Although the concept of `procuring cause' is not conducive to precise legal measurement, the Nevada Supreme Court has recognized some general principles applicable in making such a determination. See Carrigan, 858 P.2d at 32. For example, "a broker's efforts in bringing about the sale must be more than `merely trifling.' Id. at 32-33 (quoting Binder v. Leavy Realty Co., 790 P.2d 497, 499 (1990)). Additionally, "`[w]hether the broker first approaches, or brings to the attention of the buyer that the property is for sale, or brings the buyer into the picture, has considerable weight in determining whether the [broker] is the procuring cause of the sale.'" Carrigan, 858 P.2d at 33 (citing Atwell, 820 P.2d at 770). "However, whether the broker initially introduces the buyer and seller is not dispositive as a matter of law." Carrigan, 858 P.2d at 33 (citingMorrow, 737 P.2d at 1157 (where brokers introduced buyers and sellers, issue of procuring cause still depended on whether brokers were the proximate cause of the sale). Furthermore, a broker is required to demonstrate that he was the proximate cause of the sale, Carrigan, 858 P.2d at 33, or that he/she "set in motion a chain of events which, without break in their continuity, cause the buyer and seller to come to terms as the proximate result of his or her peculiar activities." Id. at 32 (quoting Binder v. Leavy Realty Co., 790 P.2d 497, 500 (Nev. 1990)).

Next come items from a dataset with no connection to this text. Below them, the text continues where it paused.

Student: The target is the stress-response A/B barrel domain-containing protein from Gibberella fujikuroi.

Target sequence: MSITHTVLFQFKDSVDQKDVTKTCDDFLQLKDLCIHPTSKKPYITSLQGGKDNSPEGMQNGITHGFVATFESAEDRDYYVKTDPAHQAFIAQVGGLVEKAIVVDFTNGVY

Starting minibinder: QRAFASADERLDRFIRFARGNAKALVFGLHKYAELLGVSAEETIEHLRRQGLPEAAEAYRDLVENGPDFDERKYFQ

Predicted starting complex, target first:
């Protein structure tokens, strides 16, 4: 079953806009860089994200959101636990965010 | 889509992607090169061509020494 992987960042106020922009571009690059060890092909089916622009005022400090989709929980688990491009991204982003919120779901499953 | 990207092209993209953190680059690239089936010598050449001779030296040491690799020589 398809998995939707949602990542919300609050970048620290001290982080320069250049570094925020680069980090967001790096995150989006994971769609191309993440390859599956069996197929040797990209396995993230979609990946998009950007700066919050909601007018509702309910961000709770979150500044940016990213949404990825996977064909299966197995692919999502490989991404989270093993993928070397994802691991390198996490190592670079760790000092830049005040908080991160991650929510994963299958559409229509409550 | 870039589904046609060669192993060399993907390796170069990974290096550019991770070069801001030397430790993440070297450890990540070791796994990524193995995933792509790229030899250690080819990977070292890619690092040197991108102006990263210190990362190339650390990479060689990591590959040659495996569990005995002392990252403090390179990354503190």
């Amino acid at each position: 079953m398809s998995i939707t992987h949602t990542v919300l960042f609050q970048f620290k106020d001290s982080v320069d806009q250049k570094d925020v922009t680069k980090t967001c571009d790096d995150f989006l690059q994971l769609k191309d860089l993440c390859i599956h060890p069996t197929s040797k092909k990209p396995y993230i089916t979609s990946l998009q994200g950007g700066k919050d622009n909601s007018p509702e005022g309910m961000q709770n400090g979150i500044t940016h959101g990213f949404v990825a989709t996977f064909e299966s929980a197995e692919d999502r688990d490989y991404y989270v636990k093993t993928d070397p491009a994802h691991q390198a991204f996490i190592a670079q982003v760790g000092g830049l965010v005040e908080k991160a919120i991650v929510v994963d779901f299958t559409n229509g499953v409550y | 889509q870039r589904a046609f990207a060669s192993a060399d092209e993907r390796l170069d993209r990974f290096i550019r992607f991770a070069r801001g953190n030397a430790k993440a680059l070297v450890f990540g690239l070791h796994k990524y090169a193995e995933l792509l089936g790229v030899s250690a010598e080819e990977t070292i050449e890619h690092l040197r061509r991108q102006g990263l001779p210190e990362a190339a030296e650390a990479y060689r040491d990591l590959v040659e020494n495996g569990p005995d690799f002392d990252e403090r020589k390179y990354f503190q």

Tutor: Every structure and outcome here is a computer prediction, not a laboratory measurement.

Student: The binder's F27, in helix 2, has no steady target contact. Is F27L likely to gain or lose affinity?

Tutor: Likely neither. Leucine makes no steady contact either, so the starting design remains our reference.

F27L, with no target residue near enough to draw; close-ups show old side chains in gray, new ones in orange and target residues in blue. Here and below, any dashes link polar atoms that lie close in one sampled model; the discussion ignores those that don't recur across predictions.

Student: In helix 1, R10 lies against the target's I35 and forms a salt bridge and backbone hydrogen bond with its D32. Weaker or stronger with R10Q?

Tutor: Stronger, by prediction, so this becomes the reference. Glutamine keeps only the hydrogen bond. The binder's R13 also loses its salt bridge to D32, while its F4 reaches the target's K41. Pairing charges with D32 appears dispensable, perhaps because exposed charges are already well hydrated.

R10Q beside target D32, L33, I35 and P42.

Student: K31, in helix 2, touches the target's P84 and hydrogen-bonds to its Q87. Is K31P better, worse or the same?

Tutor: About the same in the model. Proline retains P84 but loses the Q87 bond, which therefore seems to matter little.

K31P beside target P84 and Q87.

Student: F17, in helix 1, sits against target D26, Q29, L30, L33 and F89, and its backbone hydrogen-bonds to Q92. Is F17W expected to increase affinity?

Without addressing the myriad reasons set forth in Defendants' Opposition explicitly, the Court finds that sufficient issues of material fact exist that preclude summary judgment. Specifically, and at a minimum, the Court finds that the determination of whether Plaintiff was the procuring cause of the ultimate sale of the Paris Ranch to the Wests is a genuine issue of material fact requiring a close examination of the circumstances of the case. That Plaintiff had a commission agreement and undisputedly introduced the buyer to the seller is not dispositive. Additionally, the Court finds a material issue of fact exists as to whether Plaintiff was the proximate cause of the ultimate sale of the Paris Ranch to the Wests. Therefore, viewing all justifiable inferences in the light most favorable to Defendants, the Court must deny Plaintiff's Motion for Summary Judgment at this time.
IV. Conclusion
For the reasons listed above, Plaintiff's Motion for Summary Judgment (#22) is hereby DENIED.